Уже в первых постановках 1920 года Пискатор начал использовать элементы, сознательно разрывавшие традиционные представления о театре: так, в постановке коллективно написанной пьесы о русской революции «День России» события комментировались с помощью висевшей на сцене карты. По словам Пискатора, спектакль должен был обращаться не только к эмоциям зрителя, но и к его рассудку[407] — впоследствии эту мантру Брехт повторял на протяжении нескольких десятилетий.
Период собственно эпического театра в творчестве Пискатора начался в 1924 году — сразу как монтажный — с постановки пьесы Альфонса Паке (1881–1944) «Знамена», о забастовке рабочих в Чикаго в 1880 году. Спектакль состоял из отдельных сцен, во время которых на сцене демонстрировались фрагменты кинофильмов, а с колосников спускались статистические таблицы и картины[408].
Сценическая техника Пискатора быстро эволюционировала и усложнялась. Его многочисленные эксперименты 1920-х стали возможными во многом потому, что режиссер обнаружил недюжинные таланты (как сказали бы сегодня) фандрайзера и находил щедрое финансирование для антибуржуазных постановок. В 1927 году он создал один из самых впечатляющих своих спектаклей — «Распутины, Романовы, война и восставший против них народ», сценарная основа была переработана из немецкого перевода новейшей на тот момент пьесы Алексея Толстого и Павла Щёголева «Заговор императрицы» (1927) — с учетом нашумевших воспоминаний посла Франции в Петрограде Жоржа-Мориса Палеолога «La Russie des Tsars pendant la grande guerre» (1922), которые произвели на Пискатора сильное впечатление[409].

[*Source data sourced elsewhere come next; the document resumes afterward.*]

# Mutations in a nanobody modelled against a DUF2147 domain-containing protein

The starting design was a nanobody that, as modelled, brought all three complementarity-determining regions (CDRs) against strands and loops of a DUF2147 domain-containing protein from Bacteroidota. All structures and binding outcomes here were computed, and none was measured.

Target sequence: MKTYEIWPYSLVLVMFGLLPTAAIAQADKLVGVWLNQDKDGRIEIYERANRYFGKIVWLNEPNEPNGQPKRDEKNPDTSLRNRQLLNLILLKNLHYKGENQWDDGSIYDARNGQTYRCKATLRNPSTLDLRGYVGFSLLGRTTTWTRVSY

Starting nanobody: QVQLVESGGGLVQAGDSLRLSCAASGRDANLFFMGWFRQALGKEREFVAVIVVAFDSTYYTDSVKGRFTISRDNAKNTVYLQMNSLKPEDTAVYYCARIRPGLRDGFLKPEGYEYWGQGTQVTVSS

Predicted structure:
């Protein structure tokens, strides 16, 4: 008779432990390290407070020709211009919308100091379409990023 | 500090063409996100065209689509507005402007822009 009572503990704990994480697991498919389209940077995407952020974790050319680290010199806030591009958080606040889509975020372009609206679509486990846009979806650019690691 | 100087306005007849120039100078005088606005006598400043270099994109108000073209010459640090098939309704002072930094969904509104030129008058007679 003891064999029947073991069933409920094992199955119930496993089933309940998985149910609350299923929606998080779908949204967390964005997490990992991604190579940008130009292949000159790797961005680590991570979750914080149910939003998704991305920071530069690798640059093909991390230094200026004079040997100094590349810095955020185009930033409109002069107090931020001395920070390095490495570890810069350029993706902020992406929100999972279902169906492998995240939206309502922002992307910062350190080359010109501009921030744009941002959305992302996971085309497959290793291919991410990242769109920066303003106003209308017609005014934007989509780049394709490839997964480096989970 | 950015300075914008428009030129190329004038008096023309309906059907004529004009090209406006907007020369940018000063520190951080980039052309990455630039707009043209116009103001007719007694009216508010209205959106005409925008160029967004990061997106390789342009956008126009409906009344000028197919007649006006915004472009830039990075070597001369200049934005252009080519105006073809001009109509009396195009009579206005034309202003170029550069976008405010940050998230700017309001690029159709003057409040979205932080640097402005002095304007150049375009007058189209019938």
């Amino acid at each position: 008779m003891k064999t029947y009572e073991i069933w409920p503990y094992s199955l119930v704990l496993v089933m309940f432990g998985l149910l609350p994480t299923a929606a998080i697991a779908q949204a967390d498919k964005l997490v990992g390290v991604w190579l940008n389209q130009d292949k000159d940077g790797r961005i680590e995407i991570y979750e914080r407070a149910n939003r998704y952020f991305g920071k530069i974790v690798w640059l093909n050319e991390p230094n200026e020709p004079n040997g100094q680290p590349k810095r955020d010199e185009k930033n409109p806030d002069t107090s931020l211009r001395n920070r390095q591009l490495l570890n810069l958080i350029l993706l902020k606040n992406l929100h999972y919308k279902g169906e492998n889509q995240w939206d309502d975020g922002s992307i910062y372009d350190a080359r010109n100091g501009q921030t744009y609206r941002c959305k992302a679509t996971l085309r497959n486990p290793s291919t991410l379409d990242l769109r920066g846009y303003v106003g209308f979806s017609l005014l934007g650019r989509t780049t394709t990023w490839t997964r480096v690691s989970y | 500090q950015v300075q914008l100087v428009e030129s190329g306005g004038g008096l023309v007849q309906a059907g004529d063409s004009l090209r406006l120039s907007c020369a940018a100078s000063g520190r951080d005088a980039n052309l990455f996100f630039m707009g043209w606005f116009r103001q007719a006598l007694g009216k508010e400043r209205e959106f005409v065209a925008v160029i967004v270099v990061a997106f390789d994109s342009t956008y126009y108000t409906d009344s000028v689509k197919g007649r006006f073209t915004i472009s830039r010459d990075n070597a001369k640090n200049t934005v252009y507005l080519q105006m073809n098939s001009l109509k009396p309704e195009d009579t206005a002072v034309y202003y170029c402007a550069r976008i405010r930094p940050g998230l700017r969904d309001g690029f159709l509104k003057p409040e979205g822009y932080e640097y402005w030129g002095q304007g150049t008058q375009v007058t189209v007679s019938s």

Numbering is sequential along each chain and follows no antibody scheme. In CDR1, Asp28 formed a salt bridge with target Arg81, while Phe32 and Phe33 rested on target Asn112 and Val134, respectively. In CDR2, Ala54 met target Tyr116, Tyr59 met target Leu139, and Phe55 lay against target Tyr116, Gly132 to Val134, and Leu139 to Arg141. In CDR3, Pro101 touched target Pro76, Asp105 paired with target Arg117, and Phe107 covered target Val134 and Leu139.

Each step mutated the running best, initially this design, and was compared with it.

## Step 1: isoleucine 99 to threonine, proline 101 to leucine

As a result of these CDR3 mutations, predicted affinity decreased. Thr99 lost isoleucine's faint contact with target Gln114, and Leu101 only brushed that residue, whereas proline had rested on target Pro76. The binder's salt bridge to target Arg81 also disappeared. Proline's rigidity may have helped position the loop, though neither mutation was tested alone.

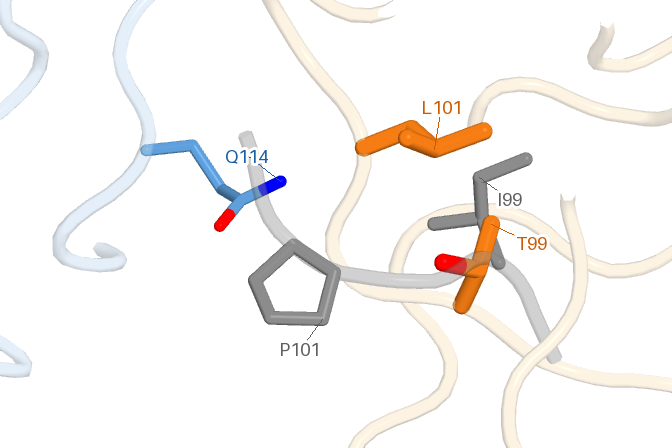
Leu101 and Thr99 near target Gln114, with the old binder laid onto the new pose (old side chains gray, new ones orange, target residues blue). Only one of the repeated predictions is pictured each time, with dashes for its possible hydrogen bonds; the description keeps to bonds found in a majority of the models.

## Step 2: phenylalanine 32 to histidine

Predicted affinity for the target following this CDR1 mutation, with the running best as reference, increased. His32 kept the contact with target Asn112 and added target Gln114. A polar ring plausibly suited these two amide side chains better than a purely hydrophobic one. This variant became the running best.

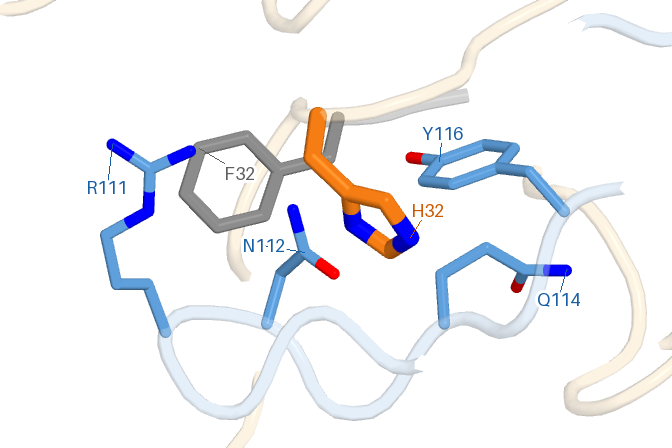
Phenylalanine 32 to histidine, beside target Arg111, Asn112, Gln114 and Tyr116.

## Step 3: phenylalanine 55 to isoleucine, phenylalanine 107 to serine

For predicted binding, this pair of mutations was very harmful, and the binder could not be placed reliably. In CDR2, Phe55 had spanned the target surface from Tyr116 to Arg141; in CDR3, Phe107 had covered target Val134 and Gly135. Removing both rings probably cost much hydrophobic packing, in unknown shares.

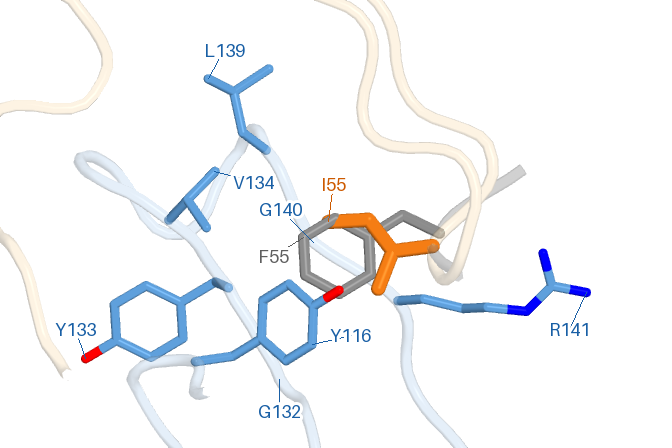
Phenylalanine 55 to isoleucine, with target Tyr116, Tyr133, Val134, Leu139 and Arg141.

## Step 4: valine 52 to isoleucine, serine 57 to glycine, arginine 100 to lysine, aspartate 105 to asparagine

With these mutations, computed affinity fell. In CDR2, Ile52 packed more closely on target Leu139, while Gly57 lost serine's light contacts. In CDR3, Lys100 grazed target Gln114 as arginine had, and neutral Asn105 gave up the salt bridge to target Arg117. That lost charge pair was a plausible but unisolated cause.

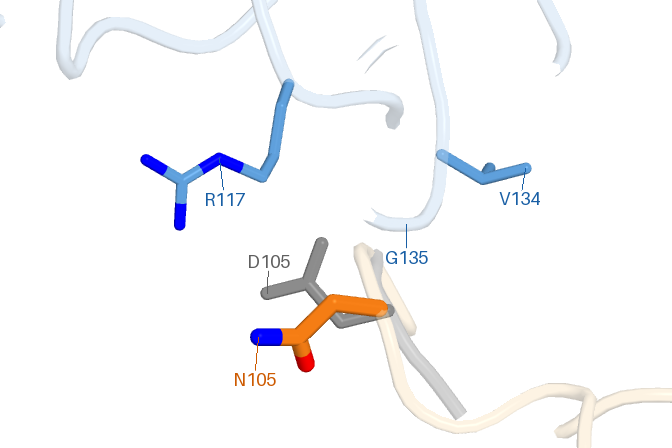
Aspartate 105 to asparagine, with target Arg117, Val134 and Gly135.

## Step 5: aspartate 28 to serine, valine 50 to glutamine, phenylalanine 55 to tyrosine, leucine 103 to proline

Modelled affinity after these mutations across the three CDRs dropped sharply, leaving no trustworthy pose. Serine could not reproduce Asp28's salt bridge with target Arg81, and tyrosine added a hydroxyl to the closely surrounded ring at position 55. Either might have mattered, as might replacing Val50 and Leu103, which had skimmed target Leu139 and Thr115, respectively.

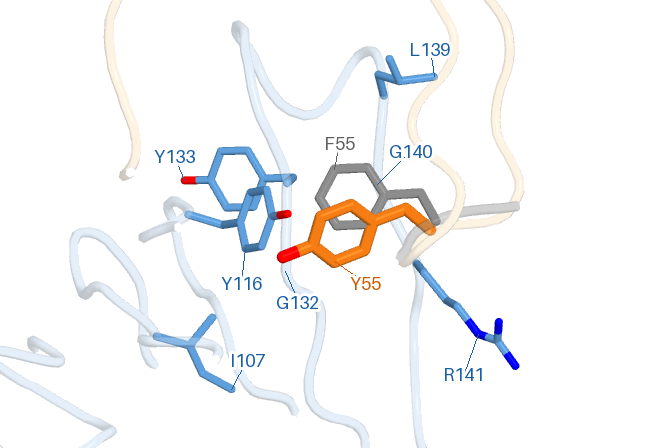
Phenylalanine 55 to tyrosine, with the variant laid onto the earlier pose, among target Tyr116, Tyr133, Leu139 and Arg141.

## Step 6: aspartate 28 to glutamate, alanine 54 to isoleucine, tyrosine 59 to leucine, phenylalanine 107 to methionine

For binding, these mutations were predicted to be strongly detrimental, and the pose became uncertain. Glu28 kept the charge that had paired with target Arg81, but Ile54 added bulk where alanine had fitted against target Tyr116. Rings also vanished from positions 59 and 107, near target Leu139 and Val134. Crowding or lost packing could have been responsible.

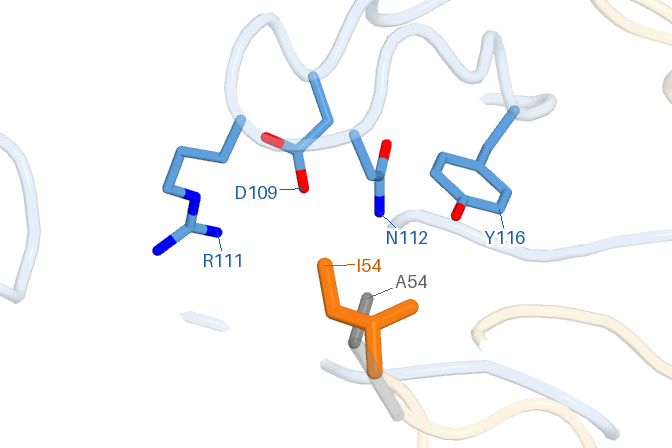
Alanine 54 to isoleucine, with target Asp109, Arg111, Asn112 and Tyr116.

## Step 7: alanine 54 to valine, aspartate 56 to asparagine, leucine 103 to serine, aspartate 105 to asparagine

Характерно, что в дневниковых записях склонный к эффектному стилю Палеолог называет историю «драматургом». Этому метафорическому отождествлению было суждено большое будущее в эстетике авангарда, к которому Палеолог, впоследствии обладатель кресла № 19 во Французской академии, не имел никакого отношения[410]. В 1960-е годы отдаленно похожие метафоры были актуализированы в формулировках наподобие такой: «Эйзенштейн, как и Маяковский, и Брехт, и Пикассо, был среди тех художников, которые сделали пружиной действия, конфликтом, сюжетом произведения искусства саму историю»[411].
«Театрально-историческая» метафорика предполагает именно кризис традиционной сюжетности, на смену которой приходит конструирование сюжета нового типа — из фрагментов и лейтмотивов, прообразами для которых становятся исторические события, не имеющие очевидных начала и конца, открытые в будущее.